Just as Peter I's modernization heralded the wholesale modernization of Russia which could be completed after 1917 Catherine II's court and rule turned the upper echelons of the state towards decadence and ultimate irrelevancy. Her German origins and Francophillia became even more problematic from the late 1930s as the Soviet state became more Russocentric in outlook and ethos as Great Russians became the "elder brother" in the Soviet family of nations. The Soviet musicologist B. V. Asaf'ev would lament in letters to the playwright Bulgakov that Catherine II's patronage of foreign arts inhibited the development of a truly Russian national arts. While Peter I was a ruler who managed to briefly transcend his class origins and historical epoch, Soviet historiography tended to portray Catherine II as an exemplar of them. Her suppression of popular revolts like the Pugachev Revolt and her intervention against the Frecnh Revolution showed her true colors. In contrast to its positive entry on Peter I, the Great Soviet Encyclopedia noted that
Catherine herself took an active part in government life. A thirst for power and glory was the essential motive for her activity. Her policy was aristocratic in its class direction. In the 1760's, Catherine concealed the aristocratic nature of her policy with liberal phraseology (such behavior was characteristic of "enlightened absolutism"). The object of her lively relations with Voltaire and the French Encyclopedists and her generous monetary gifts to them was to conceal the true nature of her policy.

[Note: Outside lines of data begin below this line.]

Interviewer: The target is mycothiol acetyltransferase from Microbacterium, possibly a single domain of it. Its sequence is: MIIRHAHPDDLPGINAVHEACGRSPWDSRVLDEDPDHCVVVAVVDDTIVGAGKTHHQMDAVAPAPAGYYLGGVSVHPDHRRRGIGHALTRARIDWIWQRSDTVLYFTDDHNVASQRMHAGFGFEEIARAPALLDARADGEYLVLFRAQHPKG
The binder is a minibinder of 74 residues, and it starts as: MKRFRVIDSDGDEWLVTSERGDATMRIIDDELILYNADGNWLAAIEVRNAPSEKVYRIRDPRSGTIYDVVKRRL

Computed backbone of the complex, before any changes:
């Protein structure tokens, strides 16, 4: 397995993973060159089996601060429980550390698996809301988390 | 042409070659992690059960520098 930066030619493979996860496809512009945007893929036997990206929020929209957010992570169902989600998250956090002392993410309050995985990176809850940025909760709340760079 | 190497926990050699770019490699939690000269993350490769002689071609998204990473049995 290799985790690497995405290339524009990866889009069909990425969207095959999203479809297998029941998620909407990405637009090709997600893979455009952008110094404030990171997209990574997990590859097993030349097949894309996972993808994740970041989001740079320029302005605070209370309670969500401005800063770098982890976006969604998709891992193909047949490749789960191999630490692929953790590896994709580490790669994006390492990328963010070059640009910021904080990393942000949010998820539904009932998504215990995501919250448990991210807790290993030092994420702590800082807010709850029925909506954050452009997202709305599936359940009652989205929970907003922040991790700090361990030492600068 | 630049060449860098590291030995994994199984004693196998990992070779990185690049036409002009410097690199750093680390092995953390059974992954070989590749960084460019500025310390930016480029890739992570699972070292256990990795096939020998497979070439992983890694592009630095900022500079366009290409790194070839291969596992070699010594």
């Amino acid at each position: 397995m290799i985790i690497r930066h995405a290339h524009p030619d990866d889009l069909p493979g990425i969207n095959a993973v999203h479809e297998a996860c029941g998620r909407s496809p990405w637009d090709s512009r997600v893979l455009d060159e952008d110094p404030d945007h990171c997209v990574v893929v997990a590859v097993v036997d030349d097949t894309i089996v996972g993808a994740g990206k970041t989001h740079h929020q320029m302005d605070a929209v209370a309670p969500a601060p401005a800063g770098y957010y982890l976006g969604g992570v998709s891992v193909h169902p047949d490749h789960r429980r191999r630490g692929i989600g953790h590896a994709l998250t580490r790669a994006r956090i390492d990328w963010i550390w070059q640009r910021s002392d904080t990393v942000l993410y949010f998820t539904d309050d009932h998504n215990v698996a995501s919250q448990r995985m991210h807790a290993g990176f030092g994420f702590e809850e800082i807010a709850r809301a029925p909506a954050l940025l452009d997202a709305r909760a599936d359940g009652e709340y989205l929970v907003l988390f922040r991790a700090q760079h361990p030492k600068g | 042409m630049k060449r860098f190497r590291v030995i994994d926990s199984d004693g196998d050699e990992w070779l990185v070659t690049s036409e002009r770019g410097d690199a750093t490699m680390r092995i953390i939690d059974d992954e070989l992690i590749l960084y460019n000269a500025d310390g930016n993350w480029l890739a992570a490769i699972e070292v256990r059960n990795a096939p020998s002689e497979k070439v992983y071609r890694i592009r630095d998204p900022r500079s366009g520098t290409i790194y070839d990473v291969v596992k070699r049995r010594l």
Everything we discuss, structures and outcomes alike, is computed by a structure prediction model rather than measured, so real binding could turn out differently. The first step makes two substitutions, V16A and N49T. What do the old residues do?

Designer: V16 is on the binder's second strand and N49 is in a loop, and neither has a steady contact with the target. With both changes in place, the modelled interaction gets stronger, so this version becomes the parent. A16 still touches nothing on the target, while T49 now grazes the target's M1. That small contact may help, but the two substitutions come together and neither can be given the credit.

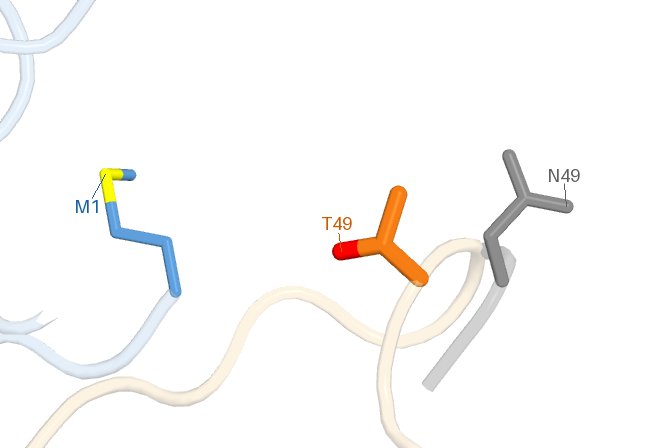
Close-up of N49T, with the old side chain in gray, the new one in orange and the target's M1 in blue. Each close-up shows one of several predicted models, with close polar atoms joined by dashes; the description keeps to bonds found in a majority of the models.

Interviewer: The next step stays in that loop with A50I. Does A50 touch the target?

In 1767, Catherine convened a legislative commission and drew up the Instruction for it, extensively borrowing the ideas of the progressive Western thinkers. However, the commission’s work was interrupted in 1768 under the pretext of the war with Turkey. In 1765, the Free Economic Society was established, in the interests of the nobility. A general land survey was begun in 1766 in order to put the landlords’ property rights in order. A series of decrees strengthened the landlord’s authority over the peasants.
Unlike Peter I, Catherine II is not an innovator, but rather a slavish borrower of Western ideas.
One of the things that enabled this dim view of Catherine II to take hold in Soviet historiography and official memory was that she had a class of contemporaries that the Soviet state chose to lionize instead. Although many of them were loyal servitors of the Romanov state, they often come across as historical figures much like Peter I in that they have a pragmatic ethos. Military generals like Suvorov, scientists like Mikhail Lomonosov, or poets like Pushkin became the heroes of the late-eighteenth century and the early-nineteenth century in Soviet commemorative culture, not Catherine II. Soviet writers often emphasized the connections of these men (and they were almost universally men) to various progressive intellectual movements and ideas, showing that they had demonstrated an ability to step outside of the halo of their class and historical epoch to grasp the true socioeconomic bases of the Russian empire. But such recognition could only go so far given the narrow limits of Russia's socioeconomic development, but these figures did recognize the problems and thus their accomplishments were not tarnished by their association with the ancien regime.